The new troubles have come just as the aviation industry has started shrugging off the effects of the COVID-19 pandemic, which resulted in record losses for all airlines. During the first few months of the pandemic, in 2020, passenger flow came to a halt as airlines were grounded. In later months, passenger flow trickled in as airlines had to follow pandemic-related protocols. Despite that, airlines continued to pay salaries, airport fees, and aircraft and engine rentals and thus faced heavy losses. Later in 2022, when passenger flow returned to pre-COVID-19 levels, aviation fuel prices shot up and airlines continued to suffer as passing on the entire fuel hike burden to passengers, already reeling under fare hike to meet the losses suffered during Covid, was not a credible option.

In January 2024, 5% of IndiGo’s flights, 3.4% of SpiceJet’s flights, and about 2% of Air India’s flights were cancelled. Even in the month prior, cancellations ranged between 1% and 2% for these airlines.

While the cancellation rate may statistically appear insignificant, the absolute number of passengers affected even when 1-2% flights get cancelled in a month is staggering. For instance, in the four months between December 2023 and March 2024, 1.5 lakh passengers couldn’t travel due to cancellations.
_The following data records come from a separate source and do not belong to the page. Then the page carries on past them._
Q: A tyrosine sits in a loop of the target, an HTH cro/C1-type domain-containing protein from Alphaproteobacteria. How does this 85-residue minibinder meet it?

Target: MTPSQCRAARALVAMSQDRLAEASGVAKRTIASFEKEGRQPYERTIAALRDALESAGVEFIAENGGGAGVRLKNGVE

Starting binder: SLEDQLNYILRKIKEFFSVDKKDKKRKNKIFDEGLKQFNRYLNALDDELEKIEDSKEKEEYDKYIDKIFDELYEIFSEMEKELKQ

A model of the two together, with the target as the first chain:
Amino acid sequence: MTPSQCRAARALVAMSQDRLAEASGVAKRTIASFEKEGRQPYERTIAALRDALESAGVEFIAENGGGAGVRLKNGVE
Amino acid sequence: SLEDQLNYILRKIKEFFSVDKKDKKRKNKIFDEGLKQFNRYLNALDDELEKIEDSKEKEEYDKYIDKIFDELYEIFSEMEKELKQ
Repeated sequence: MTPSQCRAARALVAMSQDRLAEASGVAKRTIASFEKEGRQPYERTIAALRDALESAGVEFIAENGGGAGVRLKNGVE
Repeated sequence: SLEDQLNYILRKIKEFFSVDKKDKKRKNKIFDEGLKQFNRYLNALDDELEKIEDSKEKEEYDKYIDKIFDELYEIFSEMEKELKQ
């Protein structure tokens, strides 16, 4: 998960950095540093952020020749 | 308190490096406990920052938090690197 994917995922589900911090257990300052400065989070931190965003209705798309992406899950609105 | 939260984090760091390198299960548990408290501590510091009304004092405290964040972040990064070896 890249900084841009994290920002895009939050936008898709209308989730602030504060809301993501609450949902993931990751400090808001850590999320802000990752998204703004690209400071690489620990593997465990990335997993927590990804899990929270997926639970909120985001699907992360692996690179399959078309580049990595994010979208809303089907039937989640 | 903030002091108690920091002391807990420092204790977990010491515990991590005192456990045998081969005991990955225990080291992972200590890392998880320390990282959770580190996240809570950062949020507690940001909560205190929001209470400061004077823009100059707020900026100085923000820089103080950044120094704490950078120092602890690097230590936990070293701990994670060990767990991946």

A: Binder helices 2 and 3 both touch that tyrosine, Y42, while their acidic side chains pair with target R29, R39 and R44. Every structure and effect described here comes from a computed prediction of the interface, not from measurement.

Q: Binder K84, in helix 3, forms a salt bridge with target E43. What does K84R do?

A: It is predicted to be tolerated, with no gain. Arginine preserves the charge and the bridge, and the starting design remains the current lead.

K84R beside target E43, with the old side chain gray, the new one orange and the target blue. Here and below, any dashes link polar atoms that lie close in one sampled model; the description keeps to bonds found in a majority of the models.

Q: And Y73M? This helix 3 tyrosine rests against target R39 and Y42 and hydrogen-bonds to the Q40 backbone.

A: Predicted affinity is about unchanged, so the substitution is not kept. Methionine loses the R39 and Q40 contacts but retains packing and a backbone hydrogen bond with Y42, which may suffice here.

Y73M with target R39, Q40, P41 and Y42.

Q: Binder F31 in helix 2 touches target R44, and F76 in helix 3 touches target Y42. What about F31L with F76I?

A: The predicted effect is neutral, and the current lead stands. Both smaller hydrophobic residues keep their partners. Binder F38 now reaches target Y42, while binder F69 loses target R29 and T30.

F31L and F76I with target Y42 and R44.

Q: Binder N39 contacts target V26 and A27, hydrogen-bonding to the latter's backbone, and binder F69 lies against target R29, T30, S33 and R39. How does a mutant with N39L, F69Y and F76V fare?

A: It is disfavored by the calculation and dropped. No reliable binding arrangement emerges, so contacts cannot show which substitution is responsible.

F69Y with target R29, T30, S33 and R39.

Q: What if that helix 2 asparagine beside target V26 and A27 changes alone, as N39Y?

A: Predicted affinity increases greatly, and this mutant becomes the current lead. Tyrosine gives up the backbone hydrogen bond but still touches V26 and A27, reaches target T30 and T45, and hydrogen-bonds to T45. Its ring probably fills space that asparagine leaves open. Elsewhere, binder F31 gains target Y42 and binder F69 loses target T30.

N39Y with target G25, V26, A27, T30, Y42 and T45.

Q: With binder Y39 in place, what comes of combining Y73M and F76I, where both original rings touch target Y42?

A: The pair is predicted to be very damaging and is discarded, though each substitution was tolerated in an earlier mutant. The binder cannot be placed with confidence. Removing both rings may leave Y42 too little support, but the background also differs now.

When an airline with a significantly higher number of scheduled flights cancels even 1% of its flights, the number of passengers affected too is considerably higher. In total, since January 2022, 6.5 lakh passengers have been affected by cancellations.

Cancellations result in a demand for refunds by passengers. Data show that the refund process has not been smooth. In 2022, across many months, over 25% of the total complaints were about refunds. In 2023 and 2024, this share reduced to 15%, which is commendable given the high number of cancellations. But problems persist.

The on-time performance of airlines has also been drastically falling in the past two years. In December 2023, the on-time performance of all major airlines fell to the lowest level in two years (SpiceJet: 30%, Air India: 47.6%, IndiGo: 60%). The poor on-time performance continued in 2024 as well. In the last two years, 45 lakh passengers have been impacted by this issue.